According to Lowell, the song evokes the image of looking out on a hill, "seeing where we've come from and, not necessarily knowing where we're going, but feeling the call to keep moving on."
The future looks extremely bright for the band. Seems 2003 is shaping up to be a banner year. Jars of Clay was honored Feb. 23 with a GRAMMY Award for "Best Pop/Contemporary Gospel Album" for its fourth and critically acclaimed 2002 release, The Eleventh Hour. This achievement marks the band's third consecutive GRAMMY.
As Jars of Clay celebrated the win from stage in Minot, N.D. during its current 40-plus city tour, Essential Records President Robert Beeson read an acceptance on behalf of the band, "Many thanks to all of you, our musical peers, who have shared with us your lives whether messy or complicated or victorious. Your transparency through your music gives us all the confidence to walk out on those ledges with you. Thank you for supporting us beyond music and into the arena of raising awareness for the HIV AIDS emergency in Africa. Music and passion find a true companion when they lead us to a genuine response for people in need. God Bless you. May your art provoke a better world. Thank you-Jars of Clay."

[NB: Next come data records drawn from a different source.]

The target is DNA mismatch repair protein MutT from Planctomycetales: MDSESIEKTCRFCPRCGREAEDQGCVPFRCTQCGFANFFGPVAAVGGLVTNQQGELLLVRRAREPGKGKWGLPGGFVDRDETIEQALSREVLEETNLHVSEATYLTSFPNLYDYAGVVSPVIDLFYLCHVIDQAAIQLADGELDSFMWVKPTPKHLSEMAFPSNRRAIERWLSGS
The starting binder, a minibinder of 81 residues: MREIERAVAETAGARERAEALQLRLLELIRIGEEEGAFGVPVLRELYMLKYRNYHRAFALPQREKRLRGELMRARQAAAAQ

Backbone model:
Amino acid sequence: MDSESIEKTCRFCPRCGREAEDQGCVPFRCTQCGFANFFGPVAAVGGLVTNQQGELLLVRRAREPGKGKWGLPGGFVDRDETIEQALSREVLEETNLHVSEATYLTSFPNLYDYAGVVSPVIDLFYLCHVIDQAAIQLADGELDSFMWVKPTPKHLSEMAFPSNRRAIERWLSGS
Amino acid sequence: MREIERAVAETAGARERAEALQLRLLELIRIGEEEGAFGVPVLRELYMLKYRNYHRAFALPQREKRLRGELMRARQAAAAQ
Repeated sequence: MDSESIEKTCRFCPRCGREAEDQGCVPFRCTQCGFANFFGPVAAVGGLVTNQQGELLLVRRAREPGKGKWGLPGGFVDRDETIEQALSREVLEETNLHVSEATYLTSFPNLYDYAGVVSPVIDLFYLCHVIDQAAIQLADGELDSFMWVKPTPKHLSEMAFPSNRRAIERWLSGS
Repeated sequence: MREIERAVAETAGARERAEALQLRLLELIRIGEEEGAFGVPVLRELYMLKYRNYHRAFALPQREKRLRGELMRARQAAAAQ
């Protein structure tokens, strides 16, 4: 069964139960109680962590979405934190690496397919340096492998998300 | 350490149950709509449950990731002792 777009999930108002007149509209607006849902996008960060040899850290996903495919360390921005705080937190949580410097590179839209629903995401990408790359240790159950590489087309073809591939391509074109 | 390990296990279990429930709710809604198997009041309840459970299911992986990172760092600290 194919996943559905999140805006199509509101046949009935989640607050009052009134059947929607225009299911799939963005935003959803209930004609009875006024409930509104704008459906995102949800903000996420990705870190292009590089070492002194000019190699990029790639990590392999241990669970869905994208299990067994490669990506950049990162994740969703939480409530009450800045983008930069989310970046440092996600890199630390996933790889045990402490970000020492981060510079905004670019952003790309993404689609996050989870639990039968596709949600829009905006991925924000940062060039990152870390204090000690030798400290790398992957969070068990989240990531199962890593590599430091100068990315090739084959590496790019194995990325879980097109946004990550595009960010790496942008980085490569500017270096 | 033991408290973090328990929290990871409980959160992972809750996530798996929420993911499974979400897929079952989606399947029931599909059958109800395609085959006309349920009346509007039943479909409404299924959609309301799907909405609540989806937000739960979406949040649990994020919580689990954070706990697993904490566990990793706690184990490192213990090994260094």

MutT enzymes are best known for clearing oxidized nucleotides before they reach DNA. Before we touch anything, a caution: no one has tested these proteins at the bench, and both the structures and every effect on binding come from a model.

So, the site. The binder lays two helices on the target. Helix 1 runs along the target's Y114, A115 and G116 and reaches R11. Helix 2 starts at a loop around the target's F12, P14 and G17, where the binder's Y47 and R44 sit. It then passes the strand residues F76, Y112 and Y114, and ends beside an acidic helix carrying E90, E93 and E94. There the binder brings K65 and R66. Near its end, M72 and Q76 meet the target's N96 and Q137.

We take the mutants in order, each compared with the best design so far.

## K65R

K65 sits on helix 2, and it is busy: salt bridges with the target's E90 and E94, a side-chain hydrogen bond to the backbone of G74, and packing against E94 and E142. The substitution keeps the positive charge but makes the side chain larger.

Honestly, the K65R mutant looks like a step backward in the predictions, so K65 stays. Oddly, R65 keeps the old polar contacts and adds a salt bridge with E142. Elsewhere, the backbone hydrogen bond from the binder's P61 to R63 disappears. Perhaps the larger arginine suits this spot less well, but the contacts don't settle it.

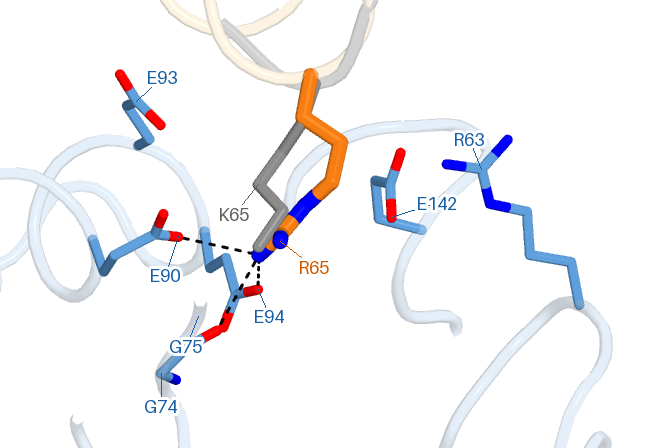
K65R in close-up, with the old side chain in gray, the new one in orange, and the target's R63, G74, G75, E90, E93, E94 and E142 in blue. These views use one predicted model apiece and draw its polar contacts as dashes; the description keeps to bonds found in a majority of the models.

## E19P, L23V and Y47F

In addition to its GRAMMY win, The Eleventh Hour recently added four Dove nominations to Jars of Clay's list of 22-career Gospel Music Association nods. The band garnered a nomination for "Modern Rock/Alternative Album" while the album's hit single, "Revolution" received honors in the "Modern Rock/Alternative Recorded Song" category.
Jars of Clay received two additional nods for "Long Form Music Video," 11 Live-Jars of Clay In Concert, and for "Special Event Album" for its contribution to Essential Records' City On A Hill-Sing Alleluia. The 34th Annual Dove Awards will be held on Thursday, April 10 at the Gaylord Entertainment Center in Nashville.